Fairway offers the cheapest groceries in Manhattan, and has more sale items than its competitors, according to a Sept. 3 report by Bartashus. Its earnings before interest, taxes, interest and depreciation margin of 1.2 percent compares to 9.26 percent for Whole Foods, which competes with Fairway in New York.
Sterling recouped $86 million in dividends and share sales in the IPO, retaining 81 percent voting control. Included in the $31 million in fees Fairway has paid Sterling is a $9.2 million payment to end its management agreement in connection with the IPO. Since its July 2013 high, the market value of Sterling’s stake has dropped to $64 million from $602 million.
Whole Foods Market Inc., the largest natural-goods grocer in the U.S., paid its board $2.2 million in the fiscal year ended Sept. 29, 2013.
Fairway’s board pay trails only Regeneron Pharmaceuticals Inc., 21st Century Fox Inc. and Diamond Resorts International Inc. in the Russell 3000, according to data compiled by Bloomberg. Regeneron, the Tarrytown, New York-based maker of eye injection Eylea, paid its board $30.6 million, according to its proxy statement. It has a market value of $36 billion.
Rupert Murdoch’s 21st Century Fox, the second-biggest media company in the U.S., paid its directors $16.3 million in the year-ended June 30, 2014, according to the company’s proxy statement. That included $12.3 million given to board member and senior adviser David DeVoe.
Diamond Resorts, which owns vacation properties on six continents, awarded its board $12.6 million, including $10.5 million to director Lowell D. Kraff, mostly because of its IPO. The Las Vegas-based company has a market capitalization of $1.7 billion.

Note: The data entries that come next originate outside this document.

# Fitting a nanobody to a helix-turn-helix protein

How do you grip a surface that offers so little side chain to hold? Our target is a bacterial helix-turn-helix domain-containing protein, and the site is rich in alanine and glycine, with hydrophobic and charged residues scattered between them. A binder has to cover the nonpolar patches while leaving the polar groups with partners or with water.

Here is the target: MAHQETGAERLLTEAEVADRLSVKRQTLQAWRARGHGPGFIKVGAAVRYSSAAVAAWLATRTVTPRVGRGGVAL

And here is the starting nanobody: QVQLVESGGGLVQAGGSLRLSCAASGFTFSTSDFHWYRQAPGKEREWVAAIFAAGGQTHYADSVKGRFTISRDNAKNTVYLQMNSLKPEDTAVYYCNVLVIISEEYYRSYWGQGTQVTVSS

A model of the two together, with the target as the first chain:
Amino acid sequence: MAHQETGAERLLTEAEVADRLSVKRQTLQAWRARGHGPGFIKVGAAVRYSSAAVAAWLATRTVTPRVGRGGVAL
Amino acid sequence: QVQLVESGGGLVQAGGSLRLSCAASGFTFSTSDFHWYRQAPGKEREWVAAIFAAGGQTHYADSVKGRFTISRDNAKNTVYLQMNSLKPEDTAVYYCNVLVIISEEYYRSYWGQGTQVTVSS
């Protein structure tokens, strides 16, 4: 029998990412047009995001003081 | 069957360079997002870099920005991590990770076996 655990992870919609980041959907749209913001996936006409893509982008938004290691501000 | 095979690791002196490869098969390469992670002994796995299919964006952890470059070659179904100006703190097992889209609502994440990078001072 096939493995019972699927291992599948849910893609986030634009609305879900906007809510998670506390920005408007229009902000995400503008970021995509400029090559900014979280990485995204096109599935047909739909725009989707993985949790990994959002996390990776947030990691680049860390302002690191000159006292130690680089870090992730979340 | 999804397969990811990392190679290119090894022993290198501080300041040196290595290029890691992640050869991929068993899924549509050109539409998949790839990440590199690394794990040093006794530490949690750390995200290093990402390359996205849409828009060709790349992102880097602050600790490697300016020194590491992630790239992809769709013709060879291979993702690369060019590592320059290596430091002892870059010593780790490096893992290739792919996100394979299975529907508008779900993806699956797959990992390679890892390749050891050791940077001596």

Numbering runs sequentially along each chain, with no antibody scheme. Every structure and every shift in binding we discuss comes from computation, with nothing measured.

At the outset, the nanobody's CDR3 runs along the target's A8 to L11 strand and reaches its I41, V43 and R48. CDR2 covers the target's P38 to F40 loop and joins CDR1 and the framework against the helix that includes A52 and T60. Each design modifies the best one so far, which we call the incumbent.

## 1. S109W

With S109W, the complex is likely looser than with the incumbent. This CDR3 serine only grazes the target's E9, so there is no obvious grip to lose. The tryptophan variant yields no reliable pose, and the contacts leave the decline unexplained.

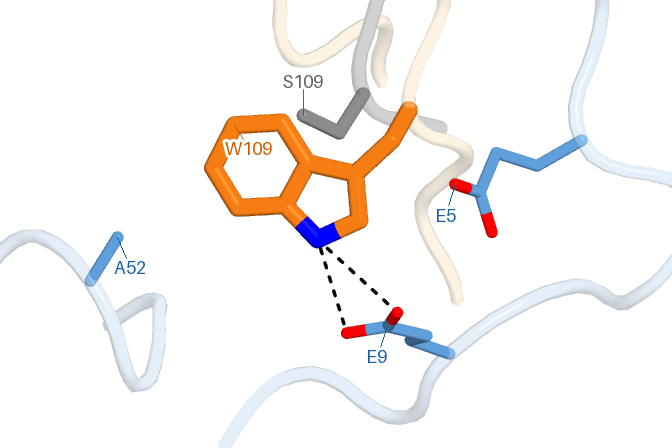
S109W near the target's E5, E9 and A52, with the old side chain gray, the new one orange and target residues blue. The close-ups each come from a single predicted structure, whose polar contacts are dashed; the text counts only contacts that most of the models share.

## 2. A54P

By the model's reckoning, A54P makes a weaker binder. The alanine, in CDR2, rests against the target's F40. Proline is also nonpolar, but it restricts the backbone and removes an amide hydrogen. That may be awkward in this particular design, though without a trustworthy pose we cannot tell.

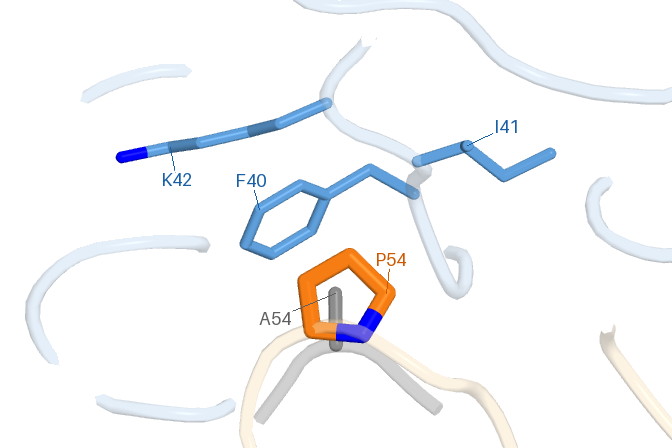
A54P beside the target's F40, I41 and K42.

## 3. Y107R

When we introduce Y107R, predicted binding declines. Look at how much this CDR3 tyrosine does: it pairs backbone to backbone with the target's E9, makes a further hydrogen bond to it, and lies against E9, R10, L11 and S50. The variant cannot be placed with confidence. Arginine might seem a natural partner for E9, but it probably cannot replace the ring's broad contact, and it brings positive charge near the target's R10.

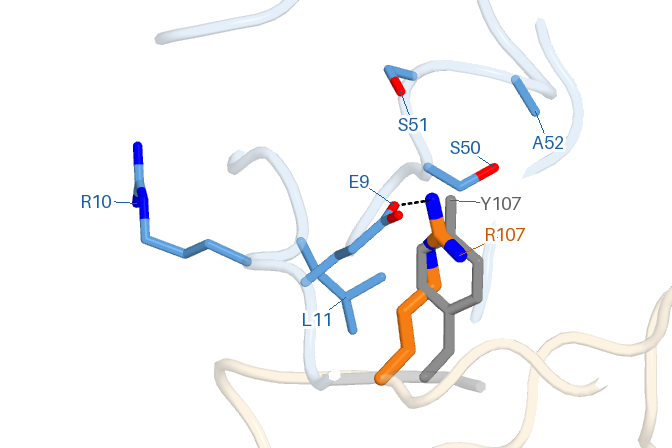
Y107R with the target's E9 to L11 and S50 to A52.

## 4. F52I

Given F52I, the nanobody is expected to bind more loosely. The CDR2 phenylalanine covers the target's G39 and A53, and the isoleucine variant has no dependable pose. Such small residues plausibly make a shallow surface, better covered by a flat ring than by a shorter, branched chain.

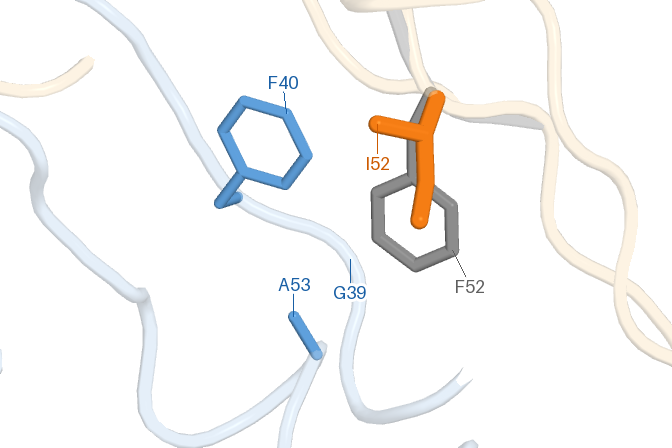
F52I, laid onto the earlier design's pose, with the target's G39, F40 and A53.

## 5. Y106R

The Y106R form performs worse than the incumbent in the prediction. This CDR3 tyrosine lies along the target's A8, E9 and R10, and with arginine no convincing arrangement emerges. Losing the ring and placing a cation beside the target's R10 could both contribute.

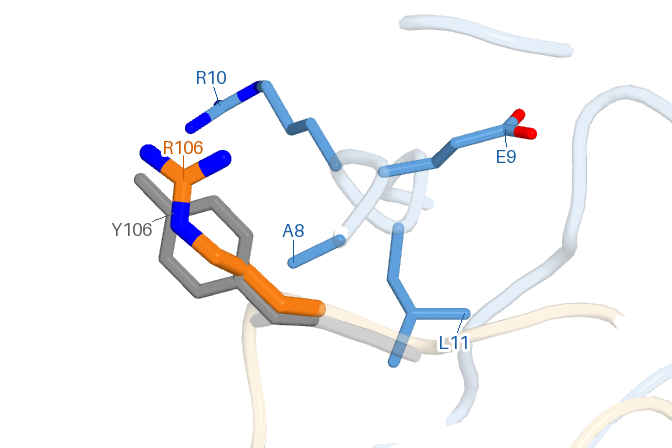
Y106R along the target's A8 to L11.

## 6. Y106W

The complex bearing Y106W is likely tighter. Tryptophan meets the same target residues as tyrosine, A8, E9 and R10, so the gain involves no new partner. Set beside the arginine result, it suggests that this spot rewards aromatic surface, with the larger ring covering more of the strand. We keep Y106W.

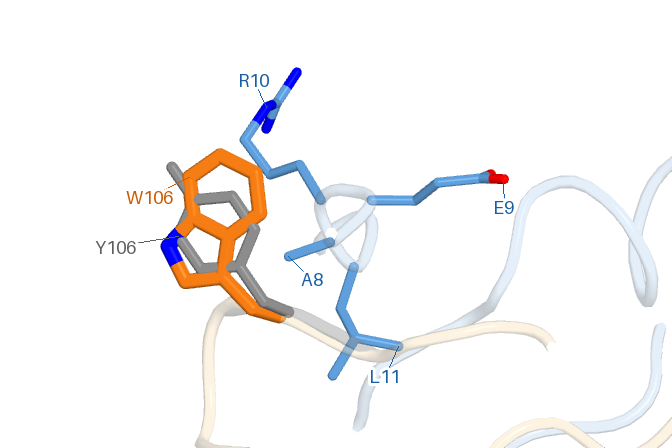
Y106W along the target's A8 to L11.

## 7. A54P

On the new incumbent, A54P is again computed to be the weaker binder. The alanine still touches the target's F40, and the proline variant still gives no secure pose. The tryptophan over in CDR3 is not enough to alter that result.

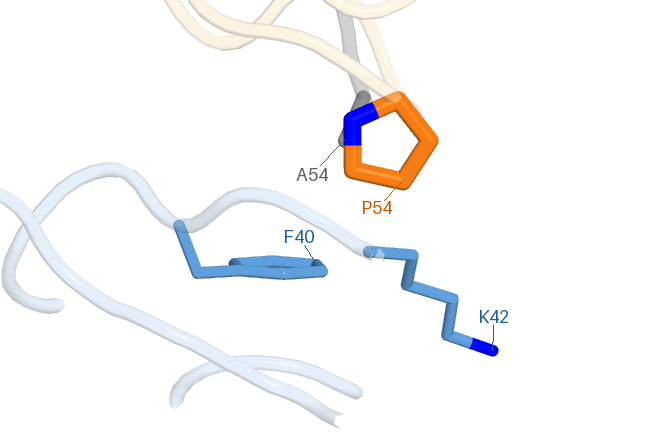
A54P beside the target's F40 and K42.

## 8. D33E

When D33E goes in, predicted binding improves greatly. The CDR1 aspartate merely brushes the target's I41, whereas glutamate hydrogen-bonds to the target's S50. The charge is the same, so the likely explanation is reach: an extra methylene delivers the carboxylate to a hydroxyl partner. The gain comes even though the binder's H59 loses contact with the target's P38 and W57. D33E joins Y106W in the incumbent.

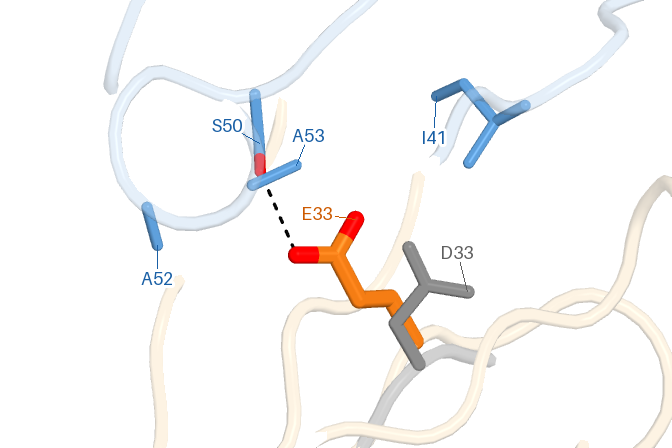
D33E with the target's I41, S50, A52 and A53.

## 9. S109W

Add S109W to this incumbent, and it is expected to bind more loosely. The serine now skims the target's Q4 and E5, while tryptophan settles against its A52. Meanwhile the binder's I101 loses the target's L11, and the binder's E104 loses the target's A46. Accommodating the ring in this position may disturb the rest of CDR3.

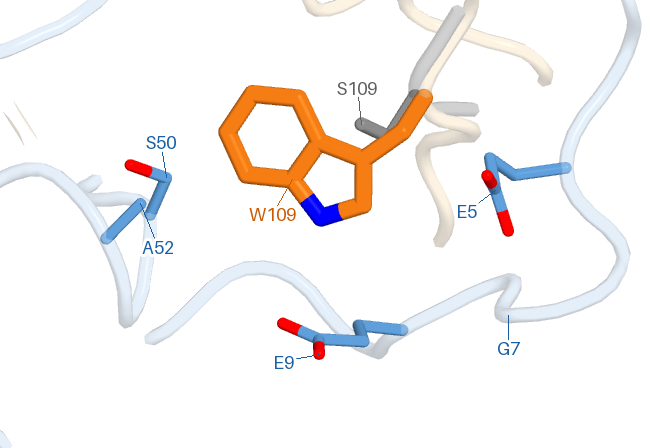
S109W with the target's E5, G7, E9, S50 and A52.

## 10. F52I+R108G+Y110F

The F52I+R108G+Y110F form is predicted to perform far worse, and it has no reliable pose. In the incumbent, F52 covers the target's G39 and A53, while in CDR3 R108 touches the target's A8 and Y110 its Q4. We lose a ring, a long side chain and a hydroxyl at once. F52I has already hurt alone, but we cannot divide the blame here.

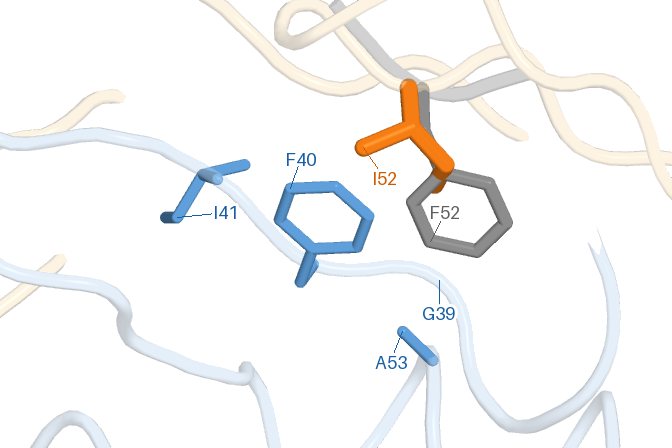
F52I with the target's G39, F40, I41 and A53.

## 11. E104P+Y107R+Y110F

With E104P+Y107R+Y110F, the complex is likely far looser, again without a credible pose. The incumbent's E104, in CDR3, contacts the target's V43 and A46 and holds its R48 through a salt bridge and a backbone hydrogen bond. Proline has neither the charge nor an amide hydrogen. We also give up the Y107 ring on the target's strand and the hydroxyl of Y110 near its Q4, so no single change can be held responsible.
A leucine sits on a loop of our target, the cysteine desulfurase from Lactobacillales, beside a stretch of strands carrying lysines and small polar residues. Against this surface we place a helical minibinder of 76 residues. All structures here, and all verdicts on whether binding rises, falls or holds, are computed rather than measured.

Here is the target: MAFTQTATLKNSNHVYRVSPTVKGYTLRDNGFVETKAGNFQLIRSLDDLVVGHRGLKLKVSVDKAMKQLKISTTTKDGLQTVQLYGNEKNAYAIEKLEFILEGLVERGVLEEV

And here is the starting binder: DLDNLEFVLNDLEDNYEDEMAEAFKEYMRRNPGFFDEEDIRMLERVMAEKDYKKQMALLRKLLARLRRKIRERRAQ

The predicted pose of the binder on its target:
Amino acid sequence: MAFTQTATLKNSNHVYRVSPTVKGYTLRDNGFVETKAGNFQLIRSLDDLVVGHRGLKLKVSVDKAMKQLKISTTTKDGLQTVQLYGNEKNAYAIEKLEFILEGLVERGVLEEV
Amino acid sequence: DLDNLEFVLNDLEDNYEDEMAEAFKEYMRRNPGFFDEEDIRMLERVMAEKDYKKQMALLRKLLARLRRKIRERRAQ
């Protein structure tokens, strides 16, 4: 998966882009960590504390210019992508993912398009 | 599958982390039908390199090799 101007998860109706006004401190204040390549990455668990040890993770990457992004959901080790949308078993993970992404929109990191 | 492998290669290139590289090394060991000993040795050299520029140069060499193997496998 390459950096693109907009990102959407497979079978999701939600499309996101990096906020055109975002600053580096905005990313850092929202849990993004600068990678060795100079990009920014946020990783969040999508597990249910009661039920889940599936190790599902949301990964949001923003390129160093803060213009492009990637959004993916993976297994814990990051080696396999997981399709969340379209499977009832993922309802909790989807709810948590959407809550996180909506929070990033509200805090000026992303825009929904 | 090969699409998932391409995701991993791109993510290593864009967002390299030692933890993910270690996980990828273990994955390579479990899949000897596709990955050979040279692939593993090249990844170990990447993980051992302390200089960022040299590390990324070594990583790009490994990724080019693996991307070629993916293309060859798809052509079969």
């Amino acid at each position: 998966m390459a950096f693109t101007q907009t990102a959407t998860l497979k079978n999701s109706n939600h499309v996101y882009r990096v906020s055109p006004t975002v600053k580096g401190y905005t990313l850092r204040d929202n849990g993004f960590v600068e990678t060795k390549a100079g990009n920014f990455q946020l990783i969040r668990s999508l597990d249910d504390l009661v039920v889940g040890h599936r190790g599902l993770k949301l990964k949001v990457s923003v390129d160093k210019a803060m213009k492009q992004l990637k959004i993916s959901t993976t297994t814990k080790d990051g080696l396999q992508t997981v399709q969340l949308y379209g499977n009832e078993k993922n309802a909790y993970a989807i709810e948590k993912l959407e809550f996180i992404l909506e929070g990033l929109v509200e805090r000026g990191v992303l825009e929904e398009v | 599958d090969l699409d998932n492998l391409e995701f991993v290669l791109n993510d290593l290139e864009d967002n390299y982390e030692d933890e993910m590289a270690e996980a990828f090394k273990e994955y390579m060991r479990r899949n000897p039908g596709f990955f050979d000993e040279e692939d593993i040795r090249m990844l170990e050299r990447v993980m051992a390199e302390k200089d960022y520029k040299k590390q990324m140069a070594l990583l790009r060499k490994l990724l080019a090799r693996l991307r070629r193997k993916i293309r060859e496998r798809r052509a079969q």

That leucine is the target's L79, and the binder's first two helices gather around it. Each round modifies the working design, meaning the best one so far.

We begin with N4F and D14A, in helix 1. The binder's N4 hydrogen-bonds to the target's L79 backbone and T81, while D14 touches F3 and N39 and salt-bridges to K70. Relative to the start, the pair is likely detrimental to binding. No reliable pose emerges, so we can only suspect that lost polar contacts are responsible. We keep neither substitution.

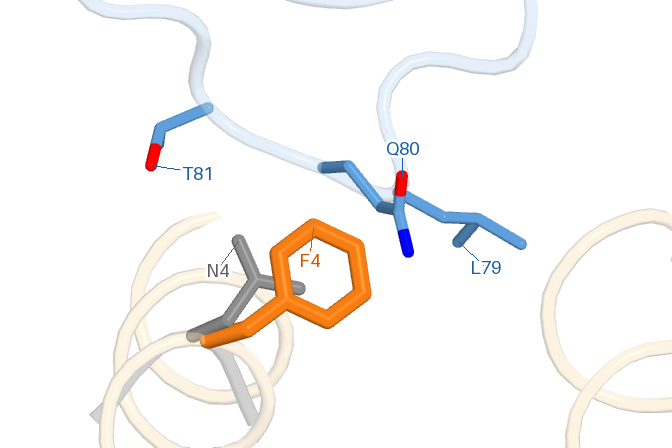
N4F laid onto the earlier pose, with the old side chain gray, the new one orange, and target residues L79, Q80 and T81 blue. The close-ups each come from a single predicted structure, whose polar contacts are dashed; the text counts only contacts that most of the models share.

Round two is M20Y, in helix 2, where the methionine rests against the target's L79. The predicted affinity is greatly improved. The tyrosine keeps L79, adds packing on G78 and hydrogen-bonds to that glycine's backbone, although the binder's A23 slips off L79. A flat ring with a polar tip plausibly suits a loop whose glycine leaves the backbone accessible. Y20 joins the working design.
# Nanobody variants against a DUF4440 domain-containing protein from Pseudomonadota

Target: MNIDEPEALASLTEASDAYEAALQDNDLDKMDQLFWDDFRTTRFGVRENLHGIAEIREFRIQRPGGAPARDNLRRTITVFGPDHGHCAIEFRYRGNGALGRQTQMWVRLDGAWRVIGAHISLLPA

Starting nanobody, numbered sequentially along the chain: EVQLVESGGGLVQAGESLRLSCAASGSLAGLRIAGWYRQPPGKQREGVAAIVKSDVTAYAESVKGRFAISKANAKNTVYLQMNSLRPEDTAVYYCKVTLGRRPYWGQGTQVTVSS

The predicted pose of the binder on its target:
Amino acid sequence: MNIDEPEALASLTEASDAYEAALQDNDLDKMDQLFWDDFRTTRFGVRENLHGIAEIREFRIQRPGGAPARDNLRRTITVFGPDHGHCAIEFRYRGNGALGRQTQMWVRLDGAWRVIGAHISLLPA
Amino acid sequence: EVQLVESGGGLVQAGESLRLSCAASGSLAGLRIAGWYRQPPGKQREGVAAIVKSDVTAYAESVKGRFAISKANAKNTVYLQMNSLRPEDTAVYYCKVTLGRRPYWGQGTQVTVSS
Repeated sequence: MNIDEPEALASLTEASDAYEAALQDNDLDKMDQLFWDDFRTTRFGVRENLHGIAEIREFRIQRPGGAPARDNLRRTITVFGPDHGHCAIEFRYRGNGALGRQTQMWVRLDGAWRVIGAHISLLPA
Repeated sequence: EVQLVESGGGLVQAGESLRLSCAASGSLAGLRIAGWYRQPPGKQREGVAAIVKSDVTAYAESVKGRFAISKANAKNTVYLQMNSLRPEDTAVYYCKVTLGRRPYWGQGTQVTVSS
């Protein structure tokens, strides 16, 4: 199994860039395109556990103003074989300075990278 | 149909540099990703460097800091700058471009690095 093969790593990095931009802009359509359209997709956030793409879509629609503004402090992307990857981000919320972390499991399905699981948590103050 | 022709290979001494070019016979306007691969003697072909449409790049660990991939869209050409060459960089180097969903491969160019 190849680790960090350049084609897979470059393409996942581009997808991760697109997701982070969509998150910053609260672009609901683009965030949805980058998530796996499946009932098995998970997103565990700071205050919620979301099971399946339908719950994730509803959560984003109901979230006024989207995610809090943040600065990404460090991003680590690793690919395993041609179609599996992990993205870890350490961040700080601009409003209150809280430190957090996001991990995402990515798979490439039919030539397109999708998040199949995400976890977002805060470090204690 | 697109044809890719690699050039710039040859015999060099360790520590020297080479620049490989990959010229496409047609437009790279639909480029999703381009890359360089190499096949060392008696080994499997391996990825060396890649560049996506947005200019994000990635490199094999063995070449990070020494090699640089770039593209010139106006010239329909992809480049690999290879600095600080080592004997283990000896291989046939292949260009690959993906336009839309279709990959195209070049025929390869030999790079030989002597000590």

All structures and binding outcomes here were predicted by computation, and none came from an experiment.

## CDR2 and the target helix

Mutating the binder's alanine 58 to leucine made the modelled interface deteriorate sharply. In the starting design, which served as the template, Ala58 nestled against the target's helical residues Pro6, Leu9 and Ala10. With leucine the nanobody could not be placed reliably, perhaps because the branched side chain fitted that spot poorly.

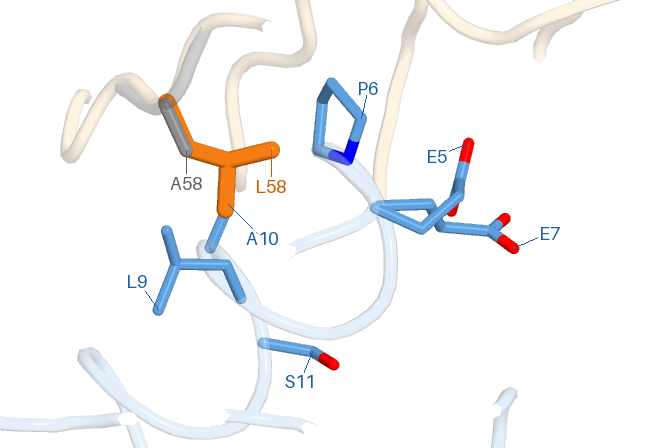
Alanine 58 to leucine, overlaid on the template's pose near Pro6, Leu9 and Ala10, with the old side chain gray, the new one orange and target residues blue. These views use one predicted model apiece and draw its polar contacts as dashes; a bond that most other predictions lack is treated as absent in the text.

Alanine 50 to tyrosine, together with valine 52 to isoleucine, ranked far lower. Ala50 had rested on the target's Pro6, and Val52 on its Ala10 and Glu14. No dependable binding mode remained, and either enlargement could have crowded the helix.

Backed by Blackstone Group LP, Pinnacle Foods Inc. doesn’t pay fees or award stock to Blackstone partners who are on its board. Blackstone bought Pinnacle, the maker of Vlasic pickles and Wish-Bone salad dressings, in 2007 and took it public in
2013. The company paid a $15.1 million termination fee to the world’s largest alternative asset manager when the offering was completed, filings show.
The five members of Blackstone-controlled Hilton Worldwide Holdings Inc.’s board that are Blackstone employees didn’t receive additional compensation for their service last year.
Dunkin’ Brands Group Inc., which was taken public in 2011 by Bain Capital LLC, Carlyle Group LP and Thomas H. Lee Partners LP, also didn’t pay fees to board members from the private equity companies that year, according to its first proxy statement following the IPO.
Sterling co-founder William Selden and partner Michael Barr each received $1.34 million, all except $37,500 of which was in stock awards. Farid Suleman and Stephen L. Key, former members of Sterling’s senior executive advisory board, received $2 million each, $1.9 million of which was in stock, according to the filing. Both sit on Fairway’s compensation committee.